ACTION ITEM
In the entries below, find every line with "serine" and copy it.
##### INFORMATION #####
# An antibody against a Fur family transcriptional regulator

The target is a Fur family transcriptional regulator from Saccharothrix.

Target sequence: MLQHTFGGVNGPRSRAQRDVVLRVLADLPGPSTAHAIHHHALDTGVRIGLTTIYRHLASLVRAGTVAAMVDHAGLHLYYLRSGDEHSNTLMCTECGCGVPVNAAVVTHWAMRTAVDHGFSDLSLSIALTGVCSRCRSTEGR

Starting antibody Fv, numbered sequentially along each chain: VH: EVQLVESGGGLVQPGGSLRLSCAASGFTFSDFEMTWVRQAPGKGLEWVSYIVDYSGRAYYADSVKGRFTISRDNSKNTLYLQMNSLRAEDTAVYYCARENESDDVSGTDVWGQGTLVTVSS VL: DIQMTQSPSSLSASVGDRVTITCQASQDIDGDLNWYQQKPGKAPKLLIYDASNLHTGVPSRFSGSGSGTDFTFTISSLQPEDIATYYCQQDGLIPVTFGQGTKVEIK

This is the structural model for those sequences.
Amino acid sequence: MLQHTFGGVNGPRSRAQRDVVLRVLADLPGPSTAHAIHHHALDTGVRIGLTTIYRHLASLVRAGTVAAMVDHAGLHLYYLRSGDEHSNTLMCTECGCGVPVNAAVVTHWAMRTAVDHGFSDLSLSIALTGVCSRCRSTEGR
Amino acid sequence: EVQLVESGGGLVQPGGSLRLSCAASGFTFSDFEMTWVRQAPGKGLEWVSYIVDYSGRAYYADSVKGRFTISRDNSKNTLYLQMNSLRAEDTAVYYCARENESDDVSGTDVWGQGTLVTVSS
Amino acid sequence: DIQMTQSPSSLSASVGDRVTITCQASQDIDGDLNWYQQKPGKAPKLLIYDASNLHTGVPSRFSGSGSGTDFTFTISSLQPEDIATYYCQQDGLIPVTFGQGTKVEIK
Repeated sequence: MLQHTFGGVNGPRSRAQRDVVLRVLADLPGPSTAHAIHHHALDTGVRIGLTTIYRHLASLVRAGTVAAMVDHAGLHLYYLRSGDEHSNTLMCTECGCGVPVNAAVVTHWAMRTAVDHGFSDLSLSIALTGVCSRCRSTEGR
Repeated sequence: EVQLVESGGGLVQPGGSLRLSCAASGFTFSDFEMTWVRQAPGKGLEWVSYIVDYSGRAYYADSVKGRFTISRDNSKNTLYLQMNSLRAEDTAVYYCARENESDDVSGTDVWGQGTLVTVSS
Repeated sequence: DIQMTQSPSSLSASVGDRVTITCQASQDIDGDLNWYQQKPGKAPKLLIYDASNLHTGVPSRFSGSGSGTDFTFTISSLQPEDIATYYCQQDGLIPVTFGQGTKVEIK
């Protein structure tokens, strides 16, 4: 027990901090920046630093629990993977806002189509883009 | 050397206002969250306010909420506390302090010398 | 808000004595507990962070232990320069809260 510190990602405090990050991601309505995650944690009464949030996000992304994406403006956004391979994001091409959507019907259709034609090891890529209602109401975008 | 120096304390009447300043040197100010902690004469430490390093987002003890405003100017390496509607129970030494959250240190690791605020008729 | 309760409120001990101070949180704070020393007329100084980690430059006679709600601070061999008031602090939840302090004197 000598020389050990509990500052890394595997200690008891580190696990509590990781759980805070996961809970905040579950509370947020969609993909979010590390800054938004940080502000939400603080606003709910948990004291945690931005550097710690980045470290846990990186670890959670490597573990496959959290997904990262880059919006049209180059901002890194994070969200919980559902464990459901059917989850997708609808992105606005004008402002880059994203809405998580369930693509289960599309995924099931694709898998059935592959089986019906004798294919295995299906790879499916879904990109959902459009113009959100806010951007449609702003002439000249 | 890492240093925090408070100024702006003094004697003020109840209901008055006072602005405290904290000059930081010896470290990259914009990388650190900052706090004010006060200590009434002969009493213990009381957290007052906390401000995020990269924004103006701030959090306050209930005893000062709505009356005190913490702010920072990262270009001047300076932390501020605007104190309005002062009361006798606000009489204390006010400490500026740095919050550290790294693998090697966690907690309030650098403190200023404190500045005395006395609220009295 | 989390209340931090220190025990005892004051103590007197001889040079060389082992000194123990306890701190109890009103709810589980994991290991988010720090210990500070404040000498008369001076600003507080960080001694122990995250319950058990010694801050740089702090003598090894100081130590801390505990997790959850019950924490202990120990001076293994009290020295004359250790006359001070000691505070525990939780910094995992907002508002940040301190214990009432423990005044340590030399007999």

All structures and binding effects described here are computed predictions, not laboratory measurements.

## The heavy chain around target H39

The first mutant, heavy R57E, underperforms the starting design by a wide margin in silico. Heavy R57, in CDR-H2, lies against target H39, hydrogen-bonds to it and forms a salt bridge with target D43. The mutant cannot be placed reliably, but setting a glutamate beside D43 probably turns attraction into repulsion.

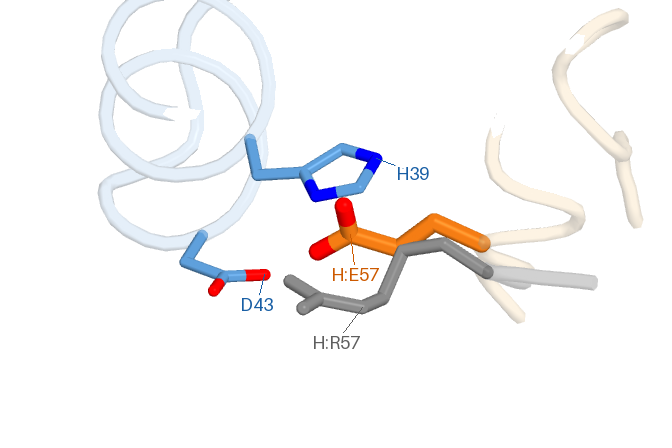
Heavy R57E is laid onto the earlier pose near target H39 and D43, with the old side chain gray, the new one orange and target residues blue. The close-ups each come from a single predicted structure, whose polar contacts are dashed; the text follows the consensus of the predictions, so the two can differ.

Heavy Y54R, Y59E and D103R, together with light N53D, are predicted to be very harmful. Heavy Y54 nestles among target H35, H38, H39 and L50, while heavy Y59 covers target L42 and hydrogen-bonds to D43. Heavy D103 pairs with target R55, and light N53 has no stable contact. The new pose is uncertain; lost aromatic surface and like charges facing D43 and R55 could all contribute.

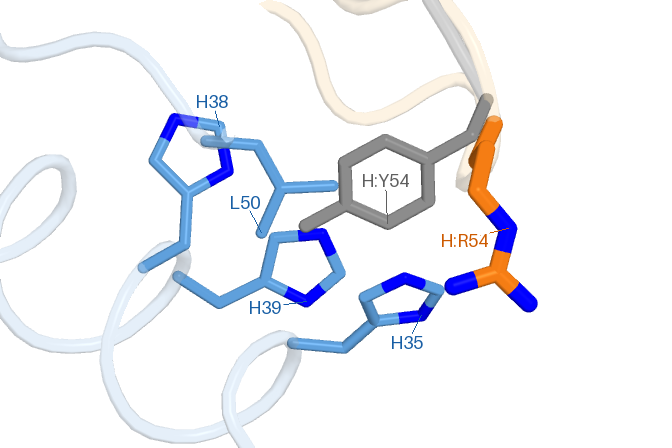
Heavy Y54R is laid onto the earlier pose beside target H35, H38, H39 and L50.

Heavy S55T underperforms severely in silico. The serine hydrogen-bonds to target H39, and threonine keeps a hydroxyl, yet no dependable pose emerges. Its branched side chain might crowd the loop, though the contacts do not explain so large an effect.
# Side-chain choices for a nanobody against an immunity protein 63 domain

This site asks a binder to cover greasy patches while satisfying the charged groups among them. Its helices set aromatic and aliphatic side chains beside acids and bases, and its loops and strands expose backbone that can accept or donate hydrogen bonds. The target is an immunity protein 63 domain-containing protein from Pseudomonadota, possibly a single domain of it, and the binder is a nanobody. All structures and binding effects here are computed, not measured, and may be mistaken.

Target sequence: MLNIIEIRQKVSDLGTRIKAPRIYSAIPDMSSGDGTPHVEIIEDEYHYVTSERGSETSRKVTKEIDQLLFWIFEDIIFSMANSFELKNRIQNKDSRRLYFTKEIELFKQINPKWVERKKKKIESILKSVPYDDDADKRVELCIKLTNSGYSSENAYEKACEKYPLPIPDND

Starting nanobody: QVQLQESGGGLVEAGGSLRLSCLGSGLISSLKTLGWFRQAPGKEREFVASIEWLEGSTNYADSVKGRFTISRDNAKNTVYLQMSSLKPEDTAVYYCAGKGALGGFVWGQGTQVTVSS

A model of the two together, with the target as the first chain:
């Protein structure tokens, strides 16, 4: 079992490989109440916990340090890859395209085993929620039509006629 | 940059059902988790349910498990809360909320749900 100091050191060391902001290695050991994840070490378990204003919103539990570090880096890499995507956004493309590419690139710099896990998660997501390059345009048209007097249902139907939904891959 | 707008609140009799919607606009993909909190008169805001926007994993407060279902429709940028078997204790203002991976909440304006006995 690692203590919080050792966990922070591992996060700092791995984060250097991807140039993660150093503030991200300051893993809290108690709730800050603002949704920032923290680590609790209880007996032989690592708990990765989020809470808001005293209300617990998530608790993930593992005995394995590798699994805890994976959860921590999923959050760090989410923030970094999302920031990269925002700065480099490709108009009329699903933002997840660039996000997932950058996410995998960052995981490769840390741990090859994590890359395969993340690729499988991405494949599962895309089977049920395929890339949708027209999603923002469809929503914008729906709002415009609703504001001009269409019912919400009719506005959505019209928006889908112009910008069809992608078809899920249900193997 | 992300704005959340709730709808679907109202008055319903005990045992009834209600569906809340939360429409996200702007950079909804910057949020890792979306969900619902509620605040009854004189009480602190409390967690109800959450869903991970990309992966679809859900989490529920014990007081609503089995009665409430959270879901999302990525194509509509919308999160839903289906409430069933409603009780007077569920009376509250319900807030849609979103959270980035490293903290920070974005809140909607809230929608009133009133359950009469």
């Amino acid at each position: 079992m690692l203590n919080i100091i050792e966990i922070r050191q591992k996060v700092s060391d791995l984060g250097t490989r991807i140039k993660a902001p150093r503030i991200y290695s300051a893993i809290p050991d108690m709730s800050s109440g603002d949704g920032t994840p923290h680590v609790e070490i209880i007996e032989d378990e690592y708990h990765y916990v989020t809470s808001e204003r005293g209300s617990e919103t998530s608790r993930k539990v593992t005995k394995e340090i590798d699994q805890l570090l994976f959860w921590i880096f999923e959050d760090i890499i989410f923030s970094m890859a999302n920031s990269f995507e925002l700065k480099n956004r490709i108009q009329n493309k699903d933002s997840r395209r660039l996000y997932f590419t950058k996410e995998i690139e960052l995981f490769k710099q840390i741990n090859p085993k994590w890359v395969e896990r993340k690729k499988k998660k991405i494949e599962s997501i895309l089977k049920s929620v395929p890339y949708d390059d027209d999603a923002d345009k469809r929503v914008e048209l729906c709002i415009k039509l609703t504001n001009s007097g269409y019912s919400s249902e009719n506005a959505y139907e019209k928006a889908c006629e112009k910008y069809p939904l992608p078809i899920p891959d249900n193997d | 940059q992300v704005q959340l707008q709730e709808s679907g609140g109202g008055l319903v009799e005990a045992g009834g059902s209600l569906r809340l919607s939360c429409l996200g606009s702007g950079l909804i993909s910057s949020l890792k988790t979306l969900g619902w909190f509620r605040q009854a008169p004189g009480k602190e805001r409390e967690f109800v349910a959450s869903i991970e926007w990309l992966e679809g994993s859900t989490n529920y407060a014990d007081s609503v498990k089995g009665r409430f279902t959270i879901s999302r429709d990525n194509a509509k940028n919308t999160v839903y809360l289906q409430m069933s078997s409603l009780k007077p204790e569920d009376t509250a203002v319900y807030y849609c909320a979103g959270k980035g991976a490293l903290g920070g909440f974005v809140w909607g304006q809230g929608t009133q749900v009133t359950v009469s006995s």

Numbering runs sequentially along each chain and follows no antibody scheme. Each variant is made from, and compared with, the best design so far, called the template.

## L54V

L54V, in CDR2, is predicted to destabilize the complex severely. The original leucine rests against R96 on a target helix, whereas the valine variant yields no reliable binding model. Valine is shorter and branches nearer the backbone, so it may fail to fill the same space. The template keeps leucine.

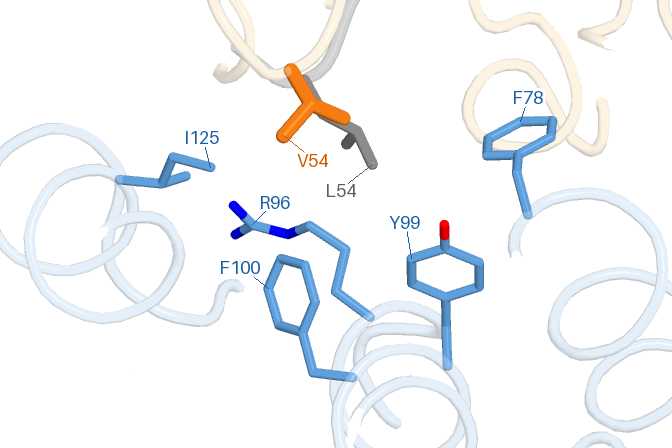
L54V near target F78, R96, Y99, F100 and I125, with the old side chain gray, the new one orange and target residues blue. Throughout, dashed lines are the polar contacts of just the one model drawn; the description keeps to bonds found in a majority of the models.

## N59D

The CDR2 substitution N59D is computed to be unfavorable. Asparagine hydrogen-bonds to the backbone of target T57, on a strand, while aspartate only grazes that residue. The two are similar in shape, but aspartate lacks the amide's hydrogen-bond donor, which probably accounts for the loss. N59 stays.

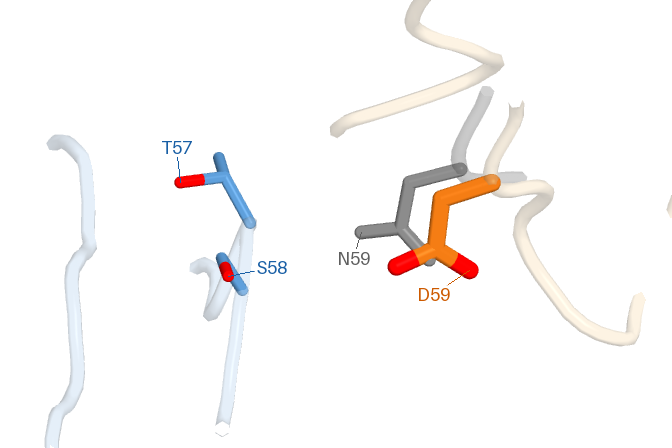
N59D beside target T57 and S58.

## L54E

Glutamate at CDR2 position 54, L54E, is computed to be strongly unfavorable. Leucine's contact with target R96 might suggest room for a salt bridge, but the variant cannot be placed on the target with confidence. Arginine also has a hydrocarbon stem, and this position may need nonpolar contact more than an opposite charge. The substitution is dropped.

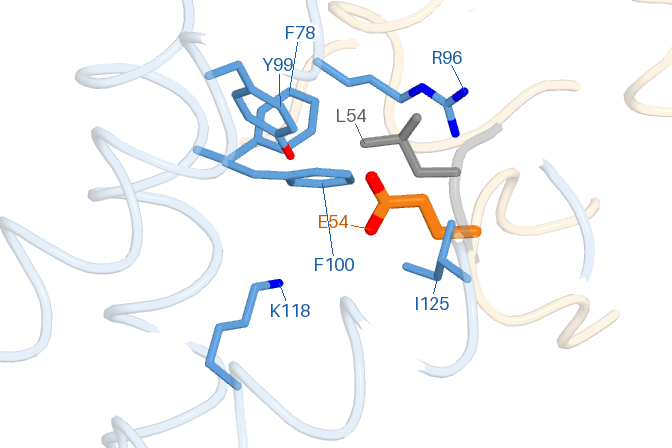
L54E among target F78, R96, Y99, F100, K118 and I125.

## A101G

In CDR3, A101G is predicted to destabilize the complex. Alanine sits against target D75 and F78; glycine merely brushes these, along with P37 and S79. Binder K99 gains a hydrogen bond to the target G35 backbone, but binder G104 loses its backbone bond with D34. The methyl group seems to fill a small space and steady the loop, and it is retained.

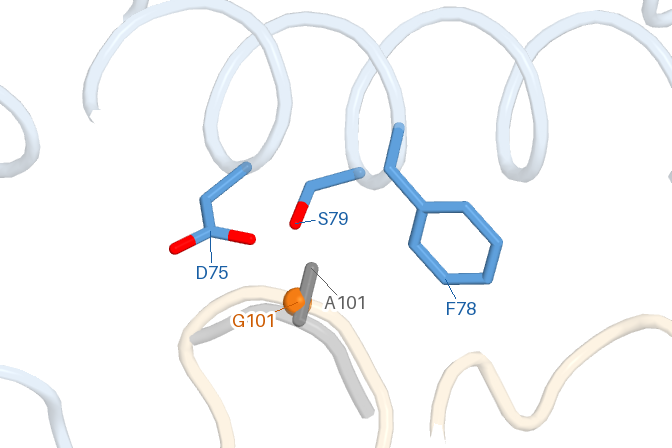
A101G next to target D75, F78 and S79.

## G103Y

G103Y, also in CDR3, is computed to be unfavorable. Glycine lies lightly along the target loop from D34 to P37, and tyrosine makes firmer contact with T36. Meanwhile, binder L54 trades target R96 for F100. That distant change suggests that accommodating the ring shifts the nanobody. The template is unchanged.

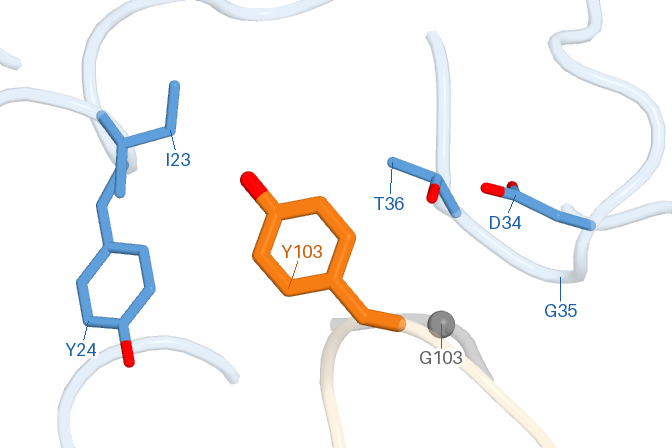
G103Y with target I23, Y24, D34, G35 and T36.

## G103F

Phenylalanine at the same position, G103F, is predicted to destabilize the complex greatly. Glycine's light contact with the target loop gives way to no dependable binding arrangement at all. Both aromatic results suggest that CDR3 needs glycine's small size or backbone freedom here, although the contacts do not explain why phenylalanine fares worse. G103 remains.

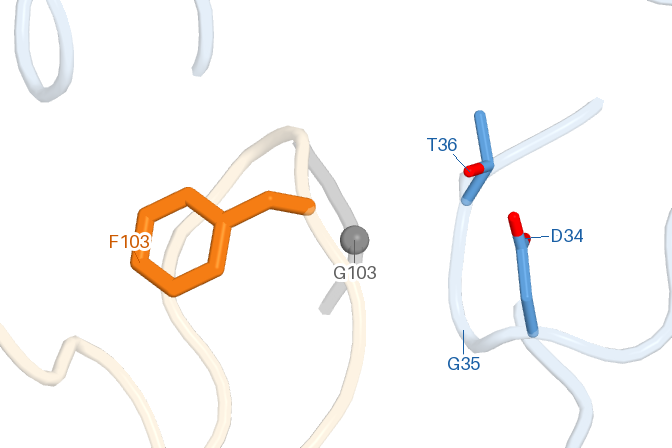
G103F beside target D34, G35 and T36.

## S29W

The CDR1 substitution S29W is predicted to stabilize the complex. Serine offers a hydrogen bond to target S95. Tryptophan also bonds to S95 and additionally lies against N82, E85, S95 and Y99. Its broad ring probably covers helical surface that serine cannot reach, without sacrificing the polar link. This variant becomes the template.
#####
ANSWER BOX
Heavy S55T underperforms severely in silico. The serine hydrogen-bonds to target H39, and threonine keeps a hydroxyl, yet no dependable pose emerges. Its branched side chain might crowd the loop, though the contacts do not explain so large an effect.
The CDR1 substitution S29W is predicted to stabilize the complex. Serine offers a hydrogen bond to target S95. Tryptophan also bonds to S95 and additionally lies against N82, E85, S95 and Y99. Its broad ring probably covers helical surface that serine cannot reach, without sacrificing the polar link. This variant becomes the template.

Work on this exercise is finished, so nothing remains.